My path to a PhD was far from conventional. Rather than following the traditional rotation model, I entered graduate school as a Master’s student in a cancer biology lab with the intention of completing my doctorate there. That plan was derailed when an increasingly toxic lab environment made it untenable to continue. With the support of a senior colleague, I transitioned to a microbiology-focused lab, a field in which I had no formal background. What I did bring, however, was hands-on expertise in mouse models and FFPE tissue processing from my cancer biology training.

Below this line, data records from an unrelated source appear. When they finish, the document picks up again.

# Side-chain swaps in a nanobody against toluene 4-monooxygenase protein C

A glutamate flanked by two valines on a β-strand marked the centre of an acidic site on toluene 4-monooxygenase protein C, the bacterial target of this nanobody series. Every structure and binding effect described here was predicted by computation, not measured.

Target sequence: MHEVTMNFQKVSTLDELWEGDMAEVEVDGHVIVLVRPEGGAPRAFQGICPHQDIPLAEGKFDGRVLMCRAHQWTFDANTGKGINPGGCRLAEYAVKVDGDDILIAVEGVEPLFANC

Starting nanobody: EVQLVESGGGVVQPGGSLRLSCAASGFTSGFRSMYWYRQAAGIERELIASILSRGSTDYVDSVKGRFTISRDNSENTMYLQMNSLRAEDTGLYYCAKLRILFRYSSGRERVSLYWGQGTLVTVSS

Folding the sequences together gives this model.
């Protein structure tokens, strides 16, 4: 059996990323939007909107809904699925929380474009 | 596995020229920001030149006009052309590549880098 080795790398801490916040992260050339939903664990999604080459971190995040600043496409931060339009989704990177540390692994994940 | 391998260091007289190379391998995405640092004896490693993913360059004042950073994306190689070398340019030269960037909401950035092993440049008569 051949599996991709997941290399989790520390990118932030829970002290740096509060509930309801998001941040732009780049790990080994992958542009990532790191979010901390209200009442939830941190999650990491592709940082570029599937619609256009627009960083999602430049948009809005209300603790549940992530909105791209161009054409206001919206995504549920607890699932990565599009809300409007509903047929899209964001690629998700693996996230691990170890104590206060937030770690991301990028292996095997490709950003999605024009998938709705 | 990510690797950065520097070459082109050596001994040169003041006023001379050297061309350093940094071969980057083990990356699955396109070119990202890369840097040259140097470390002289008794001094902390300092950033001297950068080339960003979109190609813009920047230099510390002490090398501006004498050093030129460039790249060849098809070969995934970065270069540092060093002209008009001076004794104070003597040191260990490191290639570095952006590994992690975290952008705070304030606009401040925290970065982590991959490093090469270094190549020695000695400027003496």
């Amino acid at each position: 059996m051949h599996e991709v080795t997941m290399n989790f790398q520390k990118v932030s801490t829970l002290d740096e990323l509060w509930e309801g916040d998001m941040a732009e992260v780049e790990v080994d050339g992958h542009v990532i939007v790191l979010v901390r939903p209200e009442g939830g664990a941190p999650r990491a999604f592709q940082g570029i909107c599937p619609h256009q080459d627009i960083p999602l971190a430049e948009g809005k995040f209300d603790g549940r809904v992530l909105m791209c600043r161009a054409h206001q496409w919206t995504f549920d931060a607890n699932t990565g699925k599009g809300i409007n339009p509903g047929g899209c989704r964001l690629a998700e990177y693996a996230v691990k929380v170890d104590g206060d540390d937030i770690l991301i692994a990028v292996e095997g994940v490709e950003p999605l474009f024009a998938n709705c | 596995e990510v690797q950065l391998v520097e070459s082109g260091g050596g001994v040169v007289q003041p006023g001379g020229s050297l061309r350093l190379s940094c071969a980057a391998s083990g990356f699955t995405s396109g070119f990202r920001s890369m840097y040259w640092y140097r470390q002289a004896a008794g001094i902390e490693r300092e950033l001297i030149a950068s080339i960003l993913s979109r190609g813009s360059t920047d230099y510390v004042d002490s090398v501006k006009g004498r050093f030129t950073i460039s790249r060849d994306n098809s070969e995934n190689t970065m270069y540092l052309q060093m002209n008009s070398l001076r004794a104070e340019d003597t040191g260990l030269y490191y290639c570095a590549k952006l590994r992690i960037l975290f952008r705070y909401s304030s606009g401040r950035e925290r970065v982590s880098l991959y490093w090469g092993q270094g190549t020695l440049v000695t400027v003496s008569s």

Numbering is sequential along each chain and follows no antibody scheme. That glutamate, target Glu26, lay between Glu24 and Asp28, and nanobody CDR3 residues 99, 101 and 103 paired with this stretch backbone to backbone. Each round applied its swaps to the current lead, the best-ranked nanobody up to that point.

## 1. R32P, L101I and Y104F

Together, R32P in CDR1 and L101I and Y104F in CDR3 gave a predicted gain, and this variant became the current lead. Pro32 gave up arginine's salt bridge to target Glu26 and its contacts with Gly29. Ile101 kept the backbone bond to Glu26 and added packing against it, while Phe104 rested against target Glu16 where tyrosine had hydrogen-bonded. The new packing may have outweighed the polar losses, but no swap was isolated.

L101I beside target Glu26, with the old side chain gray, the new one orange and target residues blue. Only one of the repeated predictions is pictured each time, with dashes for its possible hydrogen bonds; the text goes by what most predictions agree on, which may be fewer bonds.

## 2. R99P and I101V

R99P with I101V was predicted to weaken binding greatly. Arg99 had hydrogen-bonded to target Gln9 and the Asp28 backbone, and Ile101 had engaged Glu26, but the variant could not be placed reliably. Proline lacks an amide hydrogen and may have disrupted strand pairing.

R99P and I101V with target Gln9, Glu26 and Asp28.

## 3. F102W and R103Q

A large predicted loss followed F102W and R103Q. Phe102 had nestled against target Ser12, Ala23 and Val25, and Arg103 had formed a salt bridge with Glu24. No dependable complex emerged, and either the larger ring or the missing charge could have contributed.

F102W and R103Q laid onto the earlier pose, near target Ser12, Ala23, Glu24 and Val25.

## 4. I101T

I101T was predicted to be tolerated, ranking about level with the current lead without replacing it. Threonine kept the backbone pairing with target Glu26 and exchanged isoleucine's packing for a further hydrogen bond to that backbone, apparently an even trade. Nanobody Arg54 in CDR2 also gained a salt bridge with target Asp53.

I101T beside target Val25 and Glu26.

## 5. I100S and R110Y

That skill set proved unexpectedly valuable: my new lab worked with human patient biopsies, and I was the only one with the technical foundation to lead that work. The transition was not without its challenges. Though my new lab was collegial and led by a principled, supportive PI, I often felt isolated in my research. When I encountered obstacles, there was no one nearby with the expertise to help me troubleshoot. Rather than viewing this as a limitation, I reframed it as an opportunity. I began actively seeking collaborations outside my lab, contributing to diverse projects across different groups.

While these efforts did not always yield first-author publications, they produced a meaningful bibliography that reflected the breadth of my scientific contributions and expanded my professional network considerably. This approach also opened doors I had not anticipated. I secured a fellowship that placed me under the mentorship of a leading scientist in my field: an opportunity I could not have accessed through traditional channels. That experience reshaped how I understood my own research and gave me a level of scientific perspective I had not thought possible at that stage of my training. My postdoctoral position, too, was ultimately secured through the relationships I had cultivated over the course of my PhD.

If there is one lesson I would offer, it is this: proactive connection-building is the most valuable investment you can make during graduate school — more so, perhaps, than a first-author publication or a narrowly focused research agenda. Collaborations and mentorships compound over time. They open doors that credentials alone rarely can.